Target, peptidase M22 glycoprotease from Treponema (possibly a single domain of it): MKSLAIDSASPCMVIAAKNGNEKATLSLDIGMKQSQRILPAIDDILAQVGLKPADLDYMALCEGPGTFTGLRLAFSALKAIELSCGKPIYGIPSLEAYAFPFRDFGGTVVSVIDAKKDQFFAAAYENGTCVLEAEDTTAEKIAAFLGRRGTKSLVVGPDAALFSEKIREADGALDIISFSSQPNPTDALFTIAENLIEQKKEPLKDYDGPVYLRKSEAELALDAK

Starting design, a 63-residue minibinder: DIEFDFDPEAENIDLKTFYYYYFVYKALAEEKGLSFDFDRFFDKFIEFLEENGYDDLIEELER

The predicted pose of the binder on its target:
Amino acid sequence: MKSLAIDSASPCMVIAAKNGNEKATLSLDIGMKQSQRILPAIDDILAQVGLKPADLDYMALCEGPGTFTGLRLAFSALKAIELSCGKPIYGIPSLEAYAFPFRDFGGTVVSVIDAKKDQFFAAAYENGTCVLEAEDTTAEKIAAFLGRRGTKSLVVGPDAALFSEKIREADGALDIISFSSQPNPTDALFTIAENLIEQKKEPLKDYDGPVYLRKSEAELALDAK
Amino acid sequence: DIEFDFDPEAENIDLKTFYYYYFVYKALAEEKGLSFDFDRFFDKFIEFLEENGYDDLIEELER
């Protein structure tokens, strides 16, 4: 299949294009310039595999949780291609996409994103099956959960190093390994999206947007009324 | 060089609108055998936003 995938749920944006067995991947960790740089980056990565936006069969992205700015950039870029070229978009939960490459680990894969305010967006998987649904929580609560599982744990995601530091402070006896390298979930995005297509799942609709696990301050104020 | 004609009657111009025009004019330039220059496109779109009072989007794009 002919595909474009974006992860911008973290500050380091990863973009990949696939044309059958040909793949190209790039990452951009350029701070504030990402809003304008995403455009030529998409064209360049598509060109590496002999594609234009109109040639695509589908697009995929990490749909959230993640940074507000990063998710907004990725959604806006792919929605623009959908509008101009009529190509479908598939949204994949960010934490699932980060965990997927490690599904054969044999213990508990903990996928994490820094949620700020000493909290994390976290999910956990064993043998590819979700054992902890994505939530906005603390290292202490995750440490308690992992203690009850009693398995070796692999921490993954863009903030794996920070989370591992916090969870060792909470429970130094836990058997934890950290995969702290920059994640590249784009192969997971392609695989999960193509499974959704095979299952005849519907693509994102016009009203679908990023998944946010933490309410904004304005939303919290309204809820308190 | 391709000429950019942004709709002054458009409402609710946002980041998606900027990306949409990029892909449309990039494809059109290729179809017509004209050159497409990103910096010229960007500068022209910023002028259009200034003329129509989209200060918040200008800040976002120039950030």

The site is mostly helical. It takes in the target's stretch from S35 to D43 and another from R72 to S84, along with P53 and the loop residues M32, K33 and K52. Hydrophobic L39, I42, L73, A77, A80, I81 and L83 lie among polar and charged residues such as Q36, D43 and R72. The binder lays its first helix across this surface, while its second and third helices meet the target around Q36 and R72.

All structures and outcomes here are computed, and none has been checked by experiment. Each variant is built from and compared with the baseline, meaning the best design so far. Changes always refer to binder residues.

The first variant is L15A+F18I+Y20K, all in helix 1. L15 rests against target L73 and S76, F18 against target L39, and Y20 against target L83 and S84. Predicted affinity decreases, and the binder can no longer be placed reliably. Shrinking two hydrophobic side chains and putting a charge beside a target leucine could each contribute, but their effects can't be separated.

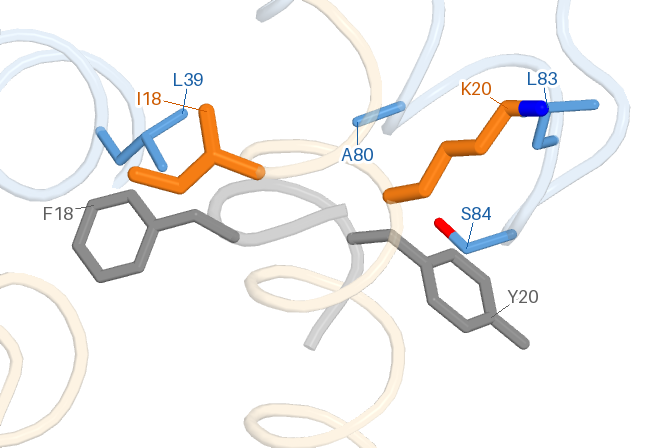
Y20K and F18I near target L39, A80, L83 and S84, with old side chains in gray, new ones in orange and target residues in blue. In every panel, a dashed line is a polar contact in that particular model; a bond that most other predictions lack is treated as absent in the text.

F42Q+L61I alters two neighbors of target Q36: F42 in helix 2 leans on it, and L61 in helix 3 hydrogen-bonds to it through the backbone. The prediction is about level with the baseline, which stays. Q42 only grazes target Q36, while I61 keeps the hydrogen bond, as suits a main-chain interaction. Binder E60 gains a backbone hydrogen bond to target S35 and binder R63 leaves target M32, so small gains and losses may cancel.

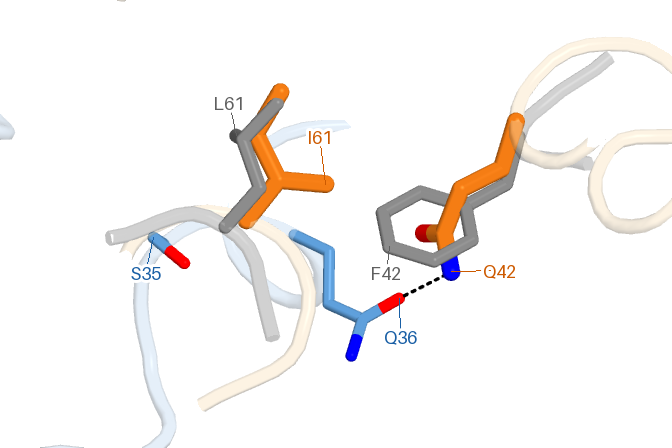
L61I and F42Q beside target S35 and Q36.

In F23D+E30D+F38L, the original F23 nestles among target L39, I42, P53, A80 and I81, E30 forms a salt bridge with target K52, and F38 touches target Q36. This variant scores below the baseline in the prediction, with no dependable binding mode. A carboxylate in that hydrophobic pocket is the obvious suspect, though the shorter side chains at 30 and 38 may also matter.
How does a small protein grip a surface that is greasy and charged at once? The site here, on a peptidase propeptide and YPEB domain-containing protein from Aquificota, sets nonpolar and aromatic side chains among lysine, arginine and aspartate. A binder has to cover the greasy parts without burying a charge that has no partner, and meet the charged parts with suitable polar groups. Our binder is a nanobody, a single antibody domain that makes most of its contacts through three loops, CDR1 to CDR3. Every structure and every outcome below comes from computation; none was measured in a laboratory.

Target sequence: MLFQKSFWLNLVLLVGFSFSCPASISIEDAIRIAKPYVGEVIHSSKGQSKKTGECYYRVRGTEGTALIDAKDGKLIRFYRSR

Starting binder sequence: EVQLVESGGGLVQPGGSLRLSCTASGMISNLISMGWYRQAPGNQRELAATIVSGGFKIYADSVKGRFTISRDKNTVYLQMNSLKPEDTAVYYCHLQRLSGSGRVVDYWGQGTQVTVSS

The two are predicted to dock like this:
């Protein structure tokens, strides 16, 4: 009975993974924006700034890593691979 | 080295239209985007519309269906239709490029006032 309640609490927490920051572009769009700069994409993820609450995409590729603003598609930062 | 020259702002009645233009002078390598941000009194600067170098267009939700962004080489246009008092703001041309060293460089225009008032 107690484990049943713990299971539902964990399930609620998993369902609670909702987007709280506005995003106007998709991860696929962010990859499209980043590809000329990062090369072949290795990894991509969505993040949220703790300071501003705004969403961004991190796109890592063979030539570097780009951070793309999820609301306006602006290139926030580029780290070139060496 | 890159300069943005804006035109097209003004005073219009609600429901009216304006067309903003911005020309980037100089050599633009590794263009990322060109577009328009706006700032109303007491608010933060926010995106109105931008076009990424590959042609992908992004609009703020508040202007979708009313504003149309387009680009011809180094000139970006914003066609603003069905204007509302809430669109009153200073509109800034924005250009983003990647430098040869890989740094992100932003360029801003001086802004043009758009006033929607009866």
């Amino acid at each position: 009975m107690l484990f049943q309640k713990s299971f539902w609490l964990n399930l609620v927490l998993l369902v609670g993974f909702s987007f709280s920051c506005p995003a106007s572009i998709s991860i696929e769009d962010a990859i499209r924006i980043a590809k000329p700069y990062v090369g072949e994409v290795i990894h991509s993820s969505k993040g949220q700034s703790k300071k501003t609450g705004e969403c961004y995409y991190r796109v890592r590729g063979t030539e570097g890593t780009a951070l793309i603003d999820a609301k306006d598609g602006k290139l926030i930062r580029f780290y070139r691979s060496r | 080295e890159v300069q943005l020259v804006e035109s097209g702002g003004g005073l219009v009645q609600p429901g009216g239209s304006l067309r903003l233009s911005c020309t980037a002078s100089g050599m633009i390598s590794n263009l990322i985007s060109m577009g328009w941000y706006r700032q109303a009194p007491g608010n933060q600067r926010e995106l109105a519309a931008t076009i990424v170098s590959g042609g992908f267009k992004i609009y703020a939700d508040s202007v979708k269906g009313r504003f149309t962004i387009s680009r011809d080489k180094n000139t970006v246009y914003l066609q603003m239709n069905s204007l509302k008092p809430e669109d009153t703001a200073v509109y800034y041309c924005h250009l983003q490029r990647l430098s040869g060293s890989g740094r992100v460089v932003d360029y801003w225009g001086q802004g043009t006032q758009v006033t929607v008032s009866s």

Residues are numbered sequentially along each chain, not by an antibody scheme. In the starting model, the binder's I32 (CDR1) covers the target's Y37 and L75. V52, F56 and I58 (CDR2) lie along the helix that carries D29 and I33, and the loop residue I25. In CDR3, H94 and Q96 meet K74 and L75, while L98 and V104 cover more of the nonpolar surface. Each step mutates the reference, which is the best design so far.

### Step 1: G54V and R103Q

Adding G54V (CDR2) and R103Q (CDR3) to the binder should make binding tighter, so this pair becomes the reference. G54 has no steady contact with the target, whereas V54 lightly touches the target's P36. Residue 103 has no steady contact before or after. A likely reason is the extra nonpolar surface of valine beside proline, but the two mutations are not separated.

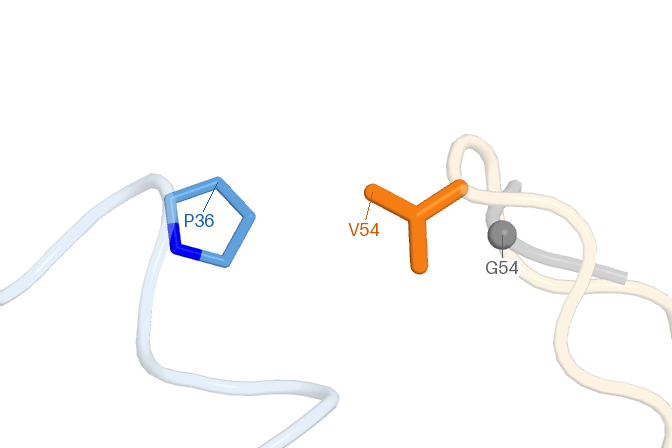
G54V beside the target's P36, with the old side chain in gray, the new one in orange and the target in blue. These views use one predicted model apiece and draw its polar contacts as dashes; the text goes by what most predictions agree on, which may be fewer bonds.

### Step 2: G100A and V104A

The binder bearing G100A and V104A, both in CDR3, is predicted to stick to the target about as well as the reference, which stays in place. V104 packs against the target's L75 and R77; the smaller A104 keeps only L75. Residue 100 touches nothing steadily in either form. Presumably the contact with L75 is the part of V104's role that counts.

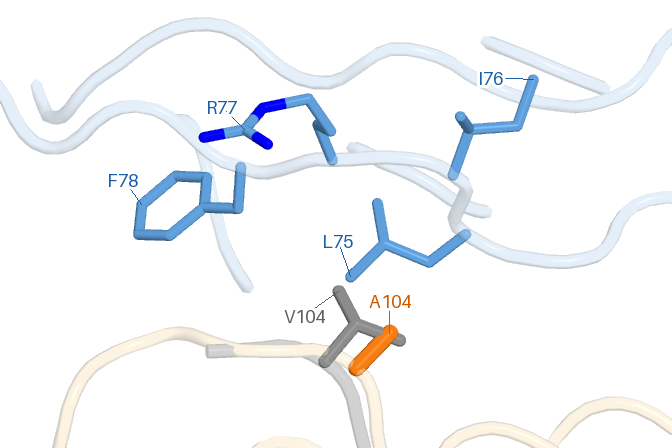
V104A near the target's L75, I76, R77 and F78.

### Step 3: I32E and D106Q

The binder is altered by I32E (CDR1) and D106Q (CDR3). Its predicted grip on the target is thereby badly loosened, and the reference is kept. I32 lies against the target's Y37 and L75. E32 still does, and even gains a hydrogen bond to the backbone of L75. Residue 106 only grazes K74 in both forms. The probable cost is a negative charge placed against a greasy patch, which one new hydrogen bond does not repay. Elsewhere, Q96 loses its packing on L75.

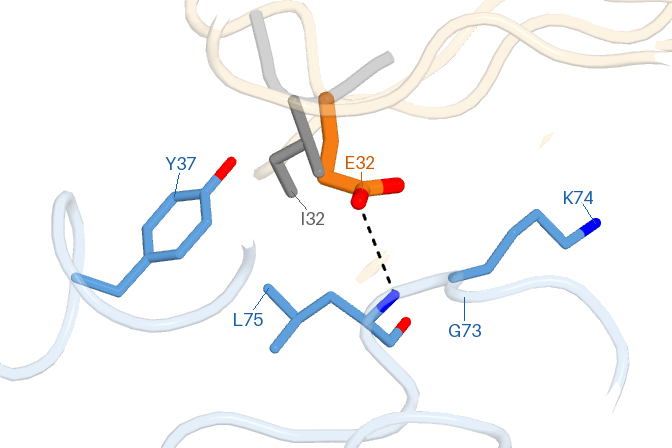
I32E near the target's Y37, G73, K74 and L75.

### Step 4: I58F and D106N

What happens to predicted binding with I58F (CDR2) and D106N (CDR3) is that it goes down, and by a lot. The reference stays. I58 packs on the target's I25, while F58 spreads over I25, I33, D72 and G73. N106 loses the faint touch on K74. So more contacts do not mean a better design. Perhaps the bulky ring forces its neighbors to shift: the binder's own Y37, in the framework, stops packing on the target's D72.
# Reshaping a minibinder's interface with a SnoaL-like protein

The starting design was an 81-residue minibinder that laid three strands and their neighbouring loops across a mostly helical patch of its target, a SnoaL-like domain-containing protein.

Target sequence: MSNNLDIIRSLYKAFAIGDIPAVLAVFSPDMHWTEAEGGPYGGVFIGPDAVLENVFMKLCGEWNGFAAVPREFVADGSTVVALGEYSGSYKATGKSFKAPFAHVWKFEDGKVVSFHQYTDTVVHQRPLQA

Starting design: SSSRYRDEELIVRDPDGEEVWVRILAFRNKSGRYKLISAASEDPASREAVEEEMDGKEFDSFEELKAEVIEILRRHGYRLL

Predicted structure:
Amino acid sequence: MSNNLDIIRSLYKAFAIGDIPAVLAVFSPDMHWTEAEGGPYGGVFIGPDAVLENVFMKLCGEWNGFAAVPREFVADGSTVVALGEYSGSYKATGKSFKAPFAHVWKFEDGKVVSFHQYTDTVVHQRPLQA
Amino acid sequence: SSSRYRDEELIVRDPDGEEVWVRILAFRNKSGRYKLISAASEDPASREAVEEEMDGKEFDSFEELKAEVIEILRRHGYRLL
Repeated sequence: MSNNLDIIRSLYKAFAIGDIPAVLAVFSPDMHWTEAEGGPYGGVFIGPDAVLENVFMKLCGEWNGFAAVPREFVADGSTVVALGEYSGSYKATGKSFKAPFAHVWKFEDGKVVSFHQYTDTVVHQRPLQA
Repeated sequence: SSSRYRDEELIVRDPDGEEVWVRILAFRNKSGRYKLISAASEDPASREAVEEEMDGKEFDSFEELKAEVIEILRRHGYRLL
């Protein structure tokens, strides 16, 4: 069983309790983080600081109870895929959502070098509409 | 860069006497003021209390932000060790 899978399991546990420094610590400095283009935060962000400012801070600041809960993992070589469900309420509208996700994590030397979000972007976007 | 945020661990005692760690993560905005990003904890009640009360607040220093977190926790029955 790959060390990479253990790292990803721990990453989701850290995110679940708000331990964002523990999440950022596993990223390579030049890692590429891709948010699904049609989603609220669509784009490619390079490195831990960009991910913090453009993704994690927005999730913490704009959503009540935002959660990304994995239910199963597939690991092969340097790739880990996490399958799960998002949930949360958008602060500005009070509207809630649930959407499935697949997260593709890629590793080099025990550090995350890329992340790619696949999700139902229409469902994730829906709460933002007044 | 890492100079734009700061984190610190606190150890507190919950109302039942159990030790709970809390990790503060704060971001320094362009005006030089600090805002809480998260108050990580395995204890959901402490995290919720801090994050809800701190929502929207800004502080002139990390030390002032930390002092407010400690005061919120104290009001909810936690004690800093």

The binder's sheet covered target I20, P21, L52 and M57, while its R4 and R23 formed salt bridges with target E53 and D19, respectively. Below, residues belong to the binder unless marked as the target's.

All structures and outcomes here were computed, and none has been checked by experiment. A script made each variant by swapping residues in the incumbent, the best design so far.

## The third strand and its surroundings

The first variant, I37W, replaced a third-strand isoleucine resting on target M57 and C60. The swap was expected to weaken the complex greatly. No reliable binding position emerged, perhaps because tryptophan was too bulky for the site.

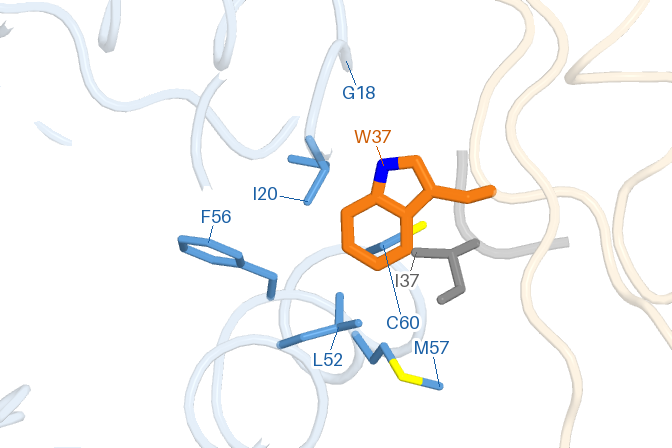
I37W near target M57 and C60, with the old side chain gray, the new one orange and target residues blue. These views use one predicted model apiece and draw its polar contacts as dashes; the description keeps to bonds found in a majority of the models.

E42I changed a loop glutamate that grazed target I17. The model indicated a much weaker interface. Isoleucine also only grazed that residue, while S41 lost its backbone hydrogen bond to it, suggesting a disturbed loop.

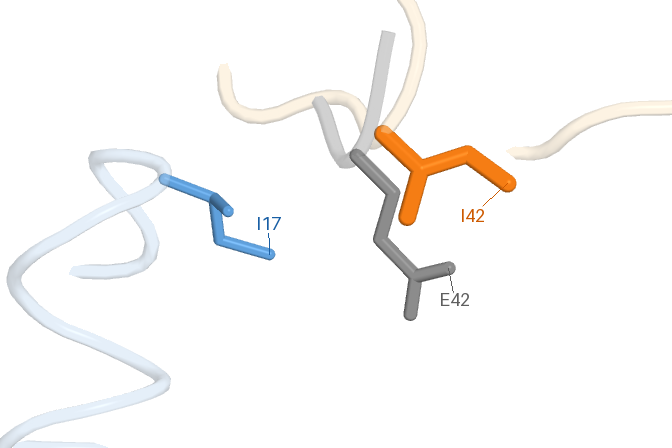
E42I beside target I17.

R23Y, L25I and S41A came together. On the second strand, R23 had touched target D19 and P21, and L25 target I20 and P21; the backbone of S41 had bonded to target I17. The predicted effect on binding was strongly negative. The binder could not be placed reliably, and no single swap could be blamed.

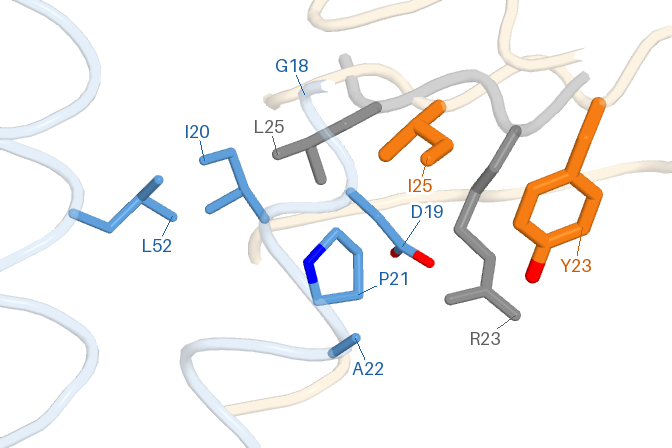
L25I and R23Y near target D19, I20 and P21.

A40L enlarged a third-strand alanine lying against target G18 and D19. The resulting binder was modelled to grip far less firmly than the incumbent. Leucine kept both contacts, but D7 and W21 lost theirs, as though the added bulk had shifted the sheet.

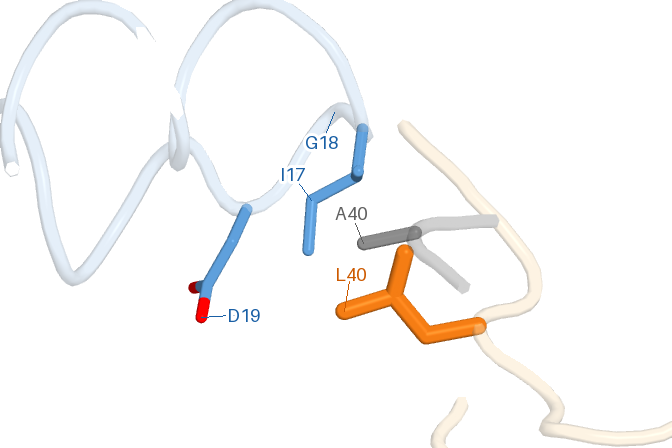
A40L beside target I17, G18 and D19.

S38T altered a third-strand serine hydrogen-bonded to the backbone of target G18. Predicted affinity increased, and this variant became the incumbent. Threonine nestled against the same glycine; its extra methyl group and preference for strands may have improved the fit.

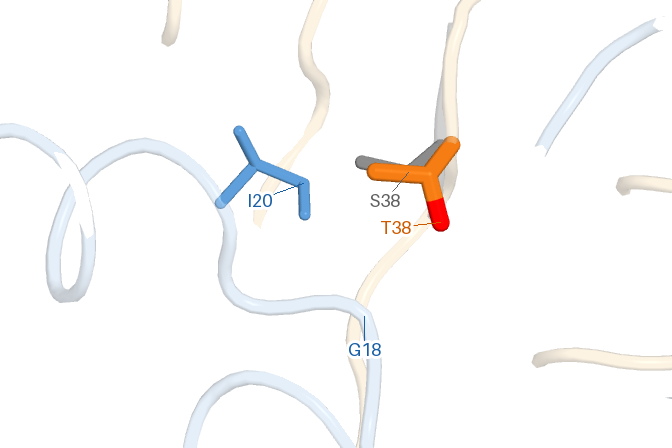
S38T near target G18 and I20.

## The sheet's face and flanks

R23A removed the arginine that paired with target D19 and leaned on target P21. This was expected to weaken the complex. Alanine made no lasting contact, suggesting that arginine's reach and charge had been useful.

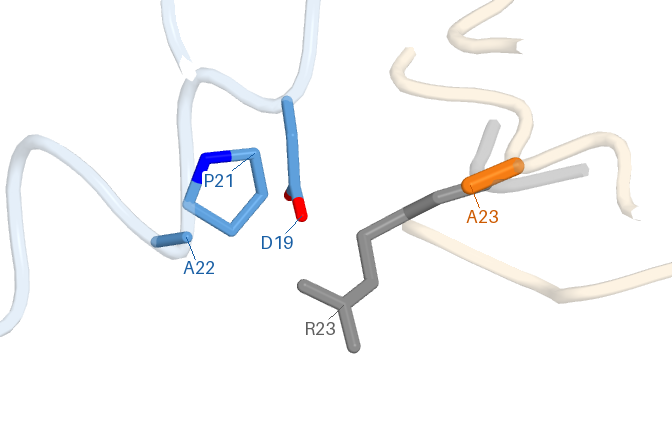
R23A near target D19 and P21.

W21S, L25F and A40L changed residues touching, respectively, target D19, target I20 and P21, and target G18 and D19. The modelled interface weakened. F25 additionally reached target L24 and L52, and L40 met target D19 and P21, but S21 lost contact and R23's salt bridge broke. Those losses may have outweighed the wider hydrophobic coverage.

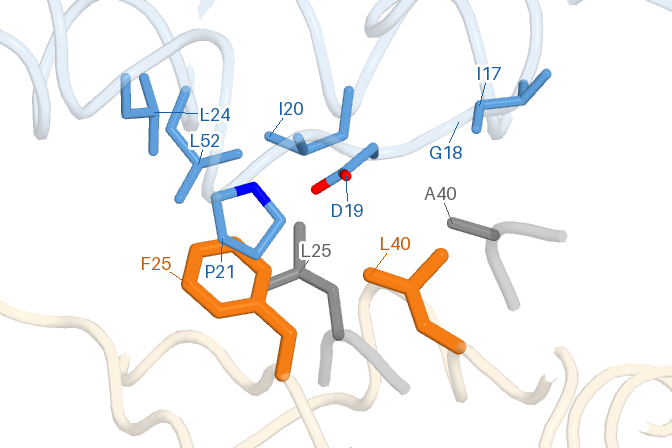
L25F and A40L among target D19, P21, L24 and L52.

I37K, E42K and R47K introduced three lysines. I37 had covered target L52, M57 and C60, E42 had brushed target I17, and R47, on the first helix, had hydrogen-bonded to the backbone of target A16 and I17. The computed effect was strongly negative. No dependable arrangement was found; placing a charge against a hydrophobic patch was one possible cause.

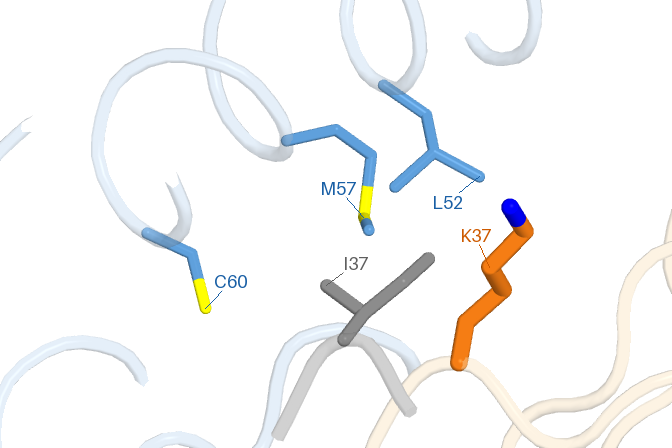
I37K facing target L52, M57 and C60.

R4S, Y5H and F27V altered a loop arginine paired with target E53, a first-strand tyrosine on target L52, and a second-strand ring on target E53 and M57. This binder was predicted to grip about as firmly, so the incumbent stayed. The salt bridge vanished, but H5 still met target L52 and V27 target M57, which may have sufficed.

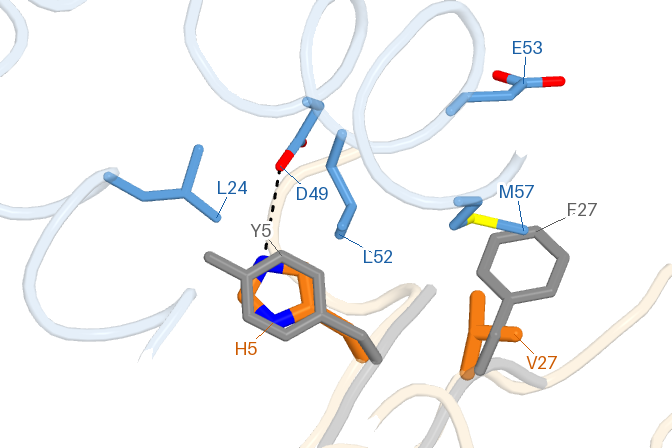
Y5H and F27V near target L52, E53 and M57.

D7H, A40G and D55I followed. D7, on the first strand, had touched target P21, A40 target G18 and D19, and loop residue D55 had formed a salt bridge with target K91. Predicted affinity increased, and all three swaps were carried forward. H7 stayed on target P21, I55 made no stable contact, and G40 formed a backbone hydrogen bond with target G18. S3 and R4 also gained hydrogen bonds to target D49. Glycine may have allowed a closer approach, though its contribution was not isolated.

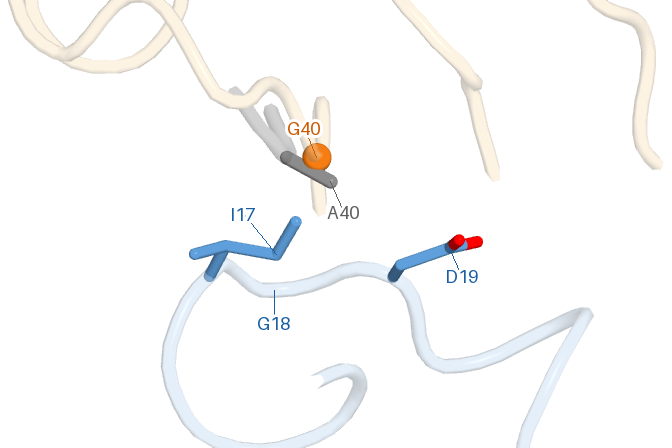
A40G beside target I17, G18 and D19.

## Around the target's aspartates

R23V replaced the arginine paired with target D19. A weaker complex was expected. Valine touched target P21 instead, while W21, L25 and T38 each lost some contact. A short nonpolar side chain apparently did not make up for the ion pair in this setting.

+ + +

WHAT YOU NEED TO DO >> Copy out every line from the data above that has "lost" in it.

ANSWER AREA >>
E42I changed a loop glutamate that grazed target I17. The model indicated a much weaker interface. Isoleucine also only grazed that residue, while S41 lost its backbone hydrogen bond to it, suggesting a disturbed loop.
A40L enlarged a third-strand alanine lying against target G18 and D19. The resulting binder was modelled to grip far less firmly than the incumbent. Leucine kept both contacts, but D7 and W21 lost theirs, as though the added bulk had shifted the sheet.
W21S, L25F and A40L changed residues touching, respectively, target D19, target I20 and P21, and target G18 and D19. The modelled interface weakened. F25 additionally reached target L24 and L52, and L40 met target D19 and P21, but S21 lost contact and R23's salt bridge broke. Those losses may have outweighed the wider hydrophobic coverage.
R23V replaced the arginine paired with target D19. A weaker complex was expected. Valine touched target P21 instead, while W21, L25 and T38 each lost some contact. A short nonpolar side chain apparently did not make up for the ion pair in this setting.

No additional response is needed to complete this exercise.